Could you retype exactly the lines below between the one holding "R65G overlaid on" and the one holding "R11E overlaid on", inclusive, leaving out any pictures?

━━━ SUPPLIED DATA

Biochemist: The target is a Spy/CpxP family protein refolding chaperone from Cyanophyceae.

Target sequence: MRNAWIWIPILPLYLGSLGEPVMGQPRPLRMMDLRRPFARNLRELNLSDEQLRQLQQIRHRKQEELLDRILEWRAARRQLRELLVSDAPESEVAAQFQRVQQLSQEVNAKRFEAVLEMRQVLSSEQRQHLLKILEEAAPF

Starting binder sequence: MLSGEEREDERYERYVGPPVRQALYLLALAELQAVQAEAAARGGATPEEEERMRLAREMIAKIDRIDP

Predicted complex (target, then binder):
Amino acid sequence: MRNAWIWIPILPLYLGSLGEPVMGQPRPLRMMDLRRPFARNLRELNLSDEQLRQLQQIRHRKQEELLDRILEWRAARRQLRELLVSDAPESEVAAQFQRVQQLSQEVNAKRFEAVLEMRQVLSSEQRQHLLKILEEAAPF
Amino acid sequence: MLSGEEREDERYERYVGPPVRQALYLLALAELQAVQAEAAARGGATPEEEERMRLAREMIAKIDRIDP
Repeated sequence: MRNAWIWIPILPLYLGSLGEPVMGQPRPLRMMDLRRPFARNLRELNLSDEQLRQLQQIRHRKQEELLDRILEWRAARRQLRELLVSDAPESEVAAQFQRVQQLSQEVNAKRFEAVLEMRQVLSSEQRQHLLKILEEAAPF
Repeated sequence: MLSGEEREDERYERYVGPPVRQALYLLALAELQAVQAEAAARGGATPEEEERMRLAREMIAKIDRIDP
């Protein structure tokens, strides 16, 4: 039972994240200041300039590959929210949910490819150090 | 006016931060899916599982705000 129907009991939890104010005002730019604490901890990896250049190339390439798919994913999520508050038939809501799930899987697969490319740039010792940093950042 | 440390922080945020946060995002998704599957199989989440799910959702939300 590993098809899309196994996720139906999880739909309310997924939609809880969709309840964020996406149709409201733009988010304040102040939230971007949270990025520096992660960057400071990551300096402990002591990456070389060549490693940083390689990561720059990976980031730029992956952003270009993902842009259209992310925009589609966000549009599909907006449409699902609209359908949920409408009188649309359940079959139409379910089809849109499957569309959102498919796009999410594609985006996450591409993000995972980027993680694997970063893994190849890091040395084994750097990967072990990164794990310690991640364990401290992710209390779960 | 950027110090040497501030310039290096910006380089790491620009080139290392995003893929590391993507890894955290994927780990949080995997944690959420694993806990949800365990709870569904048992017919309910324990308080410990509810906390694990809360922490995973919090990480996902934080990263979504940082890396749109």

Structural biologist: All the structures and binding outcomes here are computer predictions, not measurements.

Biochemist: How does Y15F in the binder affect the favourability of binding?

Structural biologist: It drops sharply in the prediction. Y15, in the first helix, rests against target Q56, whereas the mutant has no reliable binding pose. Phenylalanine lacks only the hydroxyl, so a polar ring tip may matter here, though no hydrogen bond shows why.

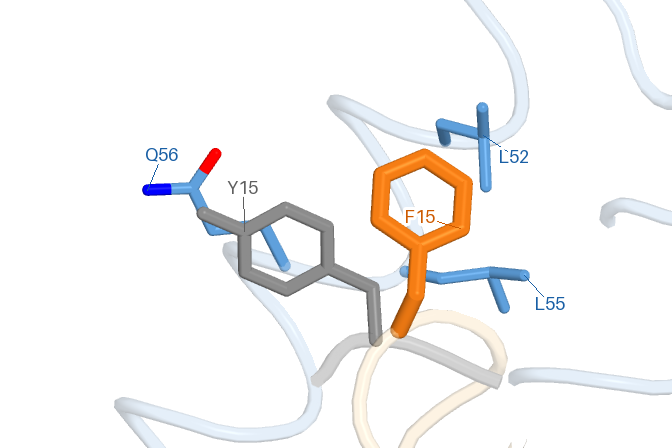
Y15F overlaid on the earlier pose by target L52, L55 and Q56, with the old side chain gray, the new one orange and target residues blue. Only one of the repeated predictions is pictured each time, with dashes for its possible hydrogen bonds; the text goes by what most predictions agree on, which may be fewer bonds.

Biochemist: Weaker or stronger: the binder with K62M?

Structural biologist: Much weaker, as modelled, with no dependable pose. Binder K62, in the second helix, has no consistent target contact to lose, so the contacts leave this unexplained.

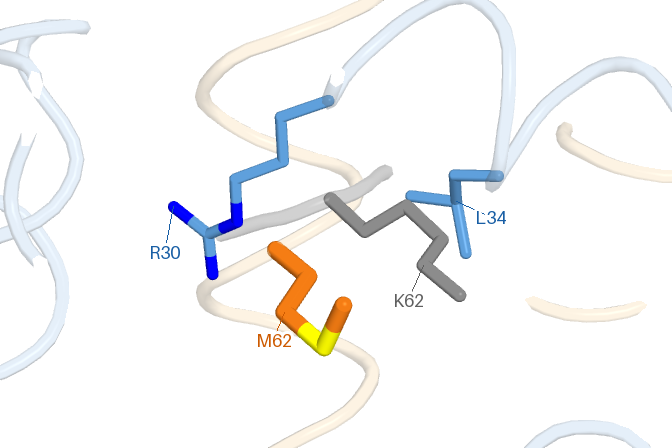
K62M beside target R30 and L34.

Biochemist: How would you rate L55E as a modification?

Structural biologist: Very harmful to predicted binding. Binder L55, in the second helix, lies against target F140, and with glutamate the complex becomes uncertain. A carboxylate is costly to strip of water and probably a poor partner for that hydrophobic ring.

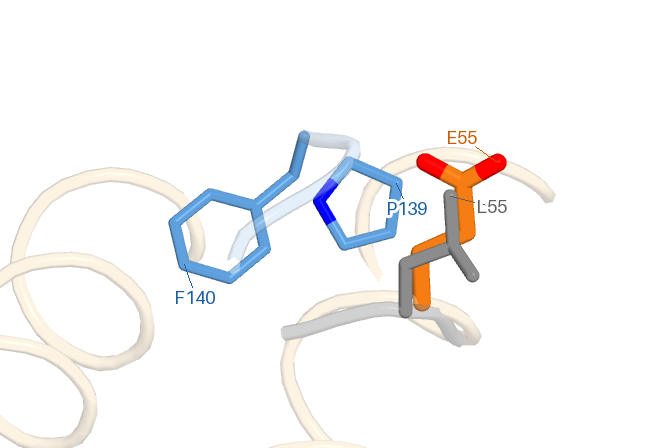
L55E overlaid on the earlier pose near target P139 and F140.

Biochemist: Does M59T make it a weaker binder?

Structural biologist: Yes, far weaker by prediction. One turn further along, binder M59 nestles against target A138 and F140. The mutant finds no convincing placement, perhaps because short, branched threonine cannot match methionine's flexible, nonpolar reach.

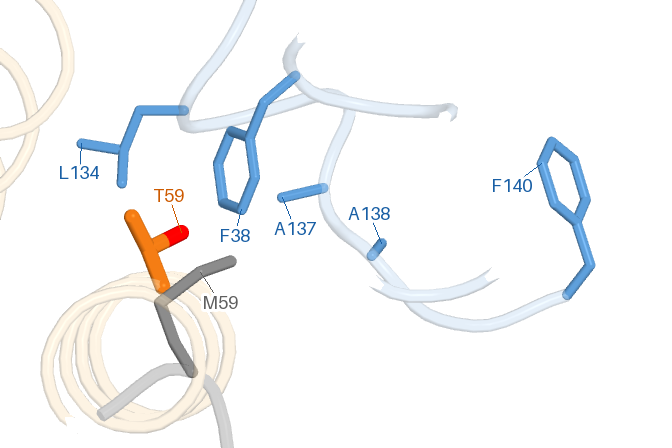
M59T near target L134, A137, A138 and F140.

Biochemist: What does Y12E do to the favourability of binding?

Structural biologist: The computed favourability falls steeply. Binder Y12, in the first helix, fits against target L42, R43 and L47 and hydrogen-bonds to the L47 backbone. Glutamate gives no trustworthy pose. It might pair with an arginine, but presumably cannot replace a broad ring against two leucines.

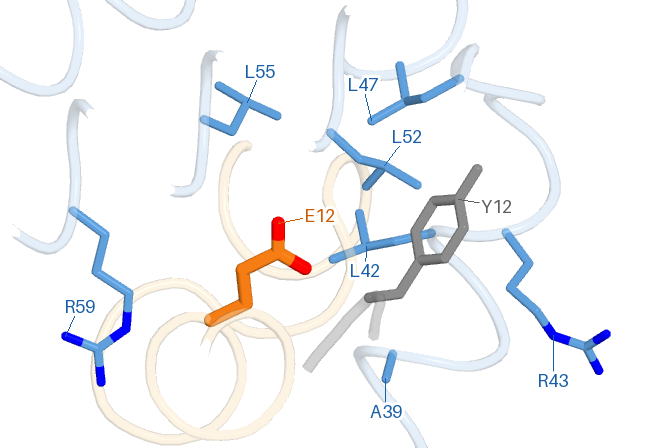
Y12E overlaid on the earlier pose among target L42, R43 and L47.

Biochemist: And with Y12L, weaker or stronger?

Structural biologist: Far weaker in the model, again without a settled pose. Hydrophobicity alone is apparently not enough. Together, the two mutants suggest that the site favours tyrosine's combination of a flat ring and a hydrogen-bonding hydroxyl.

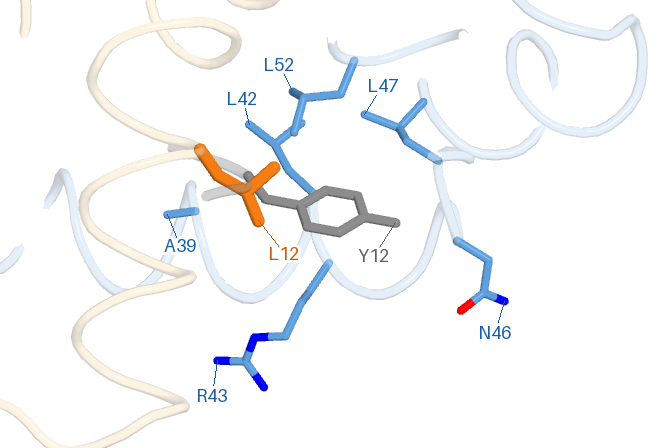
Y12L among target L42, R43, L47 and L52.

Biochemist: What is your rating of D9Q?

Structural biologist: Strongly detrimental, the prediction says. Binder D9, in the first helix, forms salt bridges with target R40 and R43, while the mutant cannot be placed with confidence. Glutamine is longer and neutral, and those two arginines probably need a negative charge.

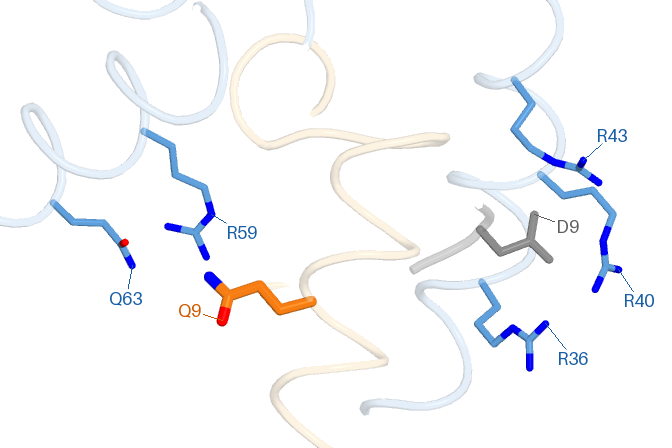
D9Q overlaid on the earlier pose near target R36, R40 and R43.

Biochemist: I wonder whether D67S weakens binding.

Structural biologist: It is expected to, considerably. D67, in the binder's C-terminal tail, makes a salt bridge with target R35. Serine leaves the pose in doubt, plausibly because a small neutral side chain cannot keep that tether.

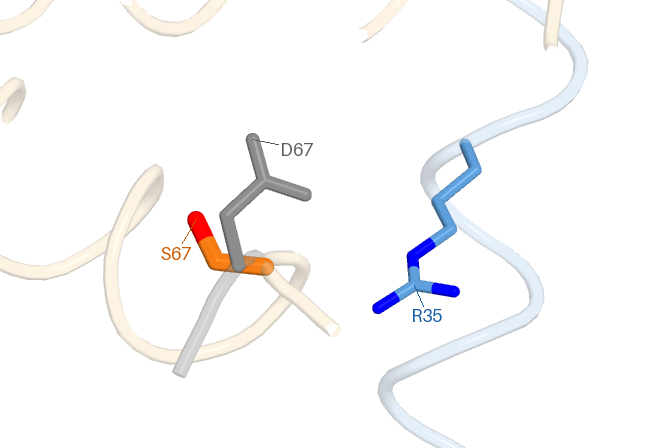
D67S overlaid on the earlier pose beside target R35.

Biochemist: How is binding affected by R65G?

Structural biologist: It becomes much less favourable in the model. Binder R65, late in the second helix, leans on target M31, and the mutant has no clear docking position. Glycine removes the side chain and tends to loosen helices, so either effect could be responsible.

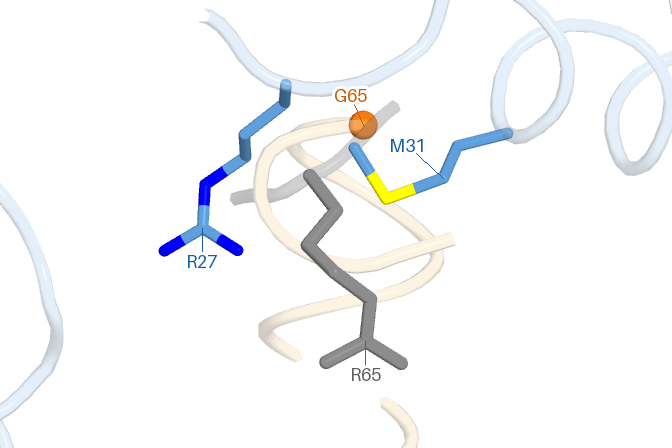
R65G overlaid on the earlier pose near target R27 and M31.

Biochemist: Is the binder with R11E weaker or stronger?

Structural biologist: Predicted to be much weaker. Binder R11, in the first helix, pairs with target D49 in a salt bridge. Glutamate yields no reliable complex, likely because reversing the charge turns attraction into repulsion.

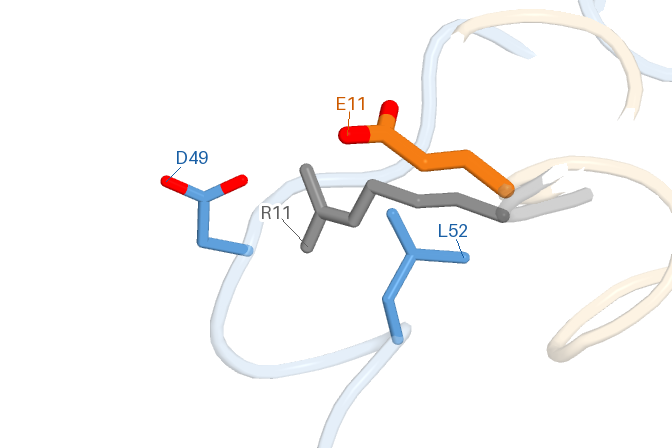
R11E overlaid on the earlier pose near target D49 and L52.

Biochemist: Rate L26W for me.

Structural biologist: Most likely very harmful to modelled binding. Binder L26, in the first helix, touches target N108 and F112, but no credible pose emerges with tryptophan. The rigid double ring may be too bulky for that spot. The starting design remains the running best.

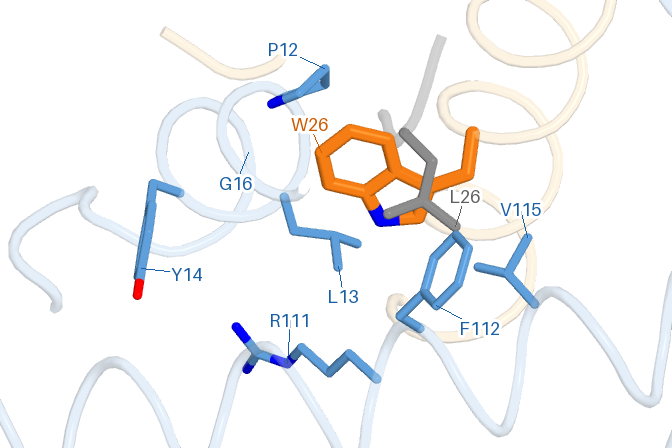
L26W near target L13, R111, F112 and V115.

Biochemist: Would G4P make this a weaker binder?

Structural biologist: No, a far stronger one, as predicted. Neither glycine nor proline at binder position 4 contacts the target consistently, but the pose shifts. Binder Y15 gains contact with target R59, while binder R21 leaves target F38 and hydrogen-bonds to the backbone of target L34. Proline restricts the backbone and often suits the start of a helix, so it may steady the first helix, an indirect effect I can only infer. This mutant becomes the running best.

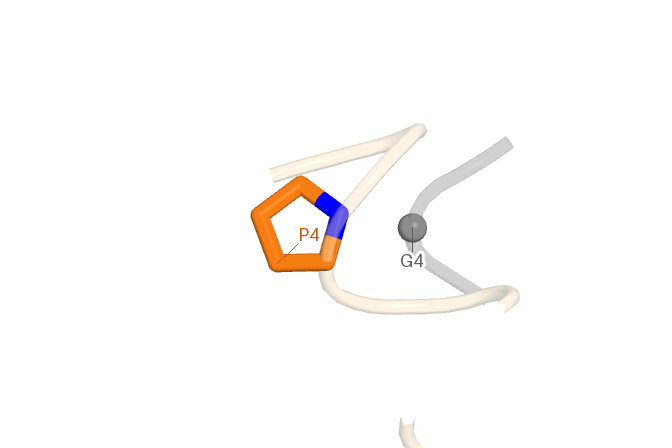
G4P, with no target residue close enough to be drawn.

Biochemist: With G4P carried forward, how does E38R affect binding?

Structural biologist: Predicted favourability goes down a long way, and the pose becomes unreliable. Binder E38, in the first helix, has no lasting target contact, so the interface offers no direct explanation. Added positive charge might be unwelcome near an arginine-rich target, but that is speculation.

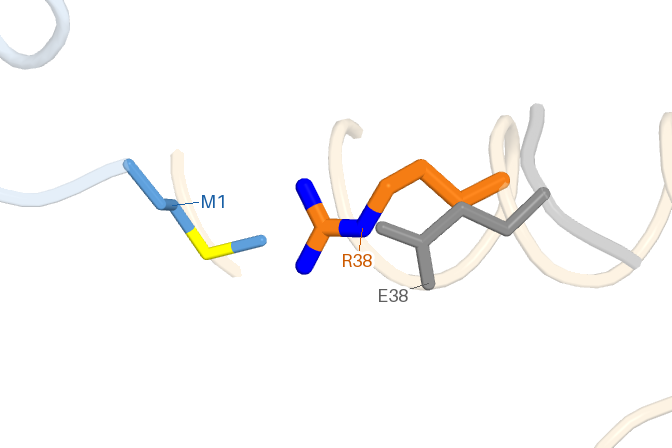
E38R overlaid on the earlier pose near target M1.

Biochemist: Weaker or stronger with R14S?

━━━━━━

◆ TASK OUTPUT
R65G overlaid on the earlier pose near target R27 and M31.

Biochemist: Is the binder with R11E weaker or stronger?

Structural biologist: Predicted to be much weaker. Binder R11, in the first helix, pairs with target D49 in a salt bridge. Glutamate yields no reliable complex, likely because reversing the charge turns attraction into repulsion.

R11E overlaid on the earlier pose near target D49 and L52.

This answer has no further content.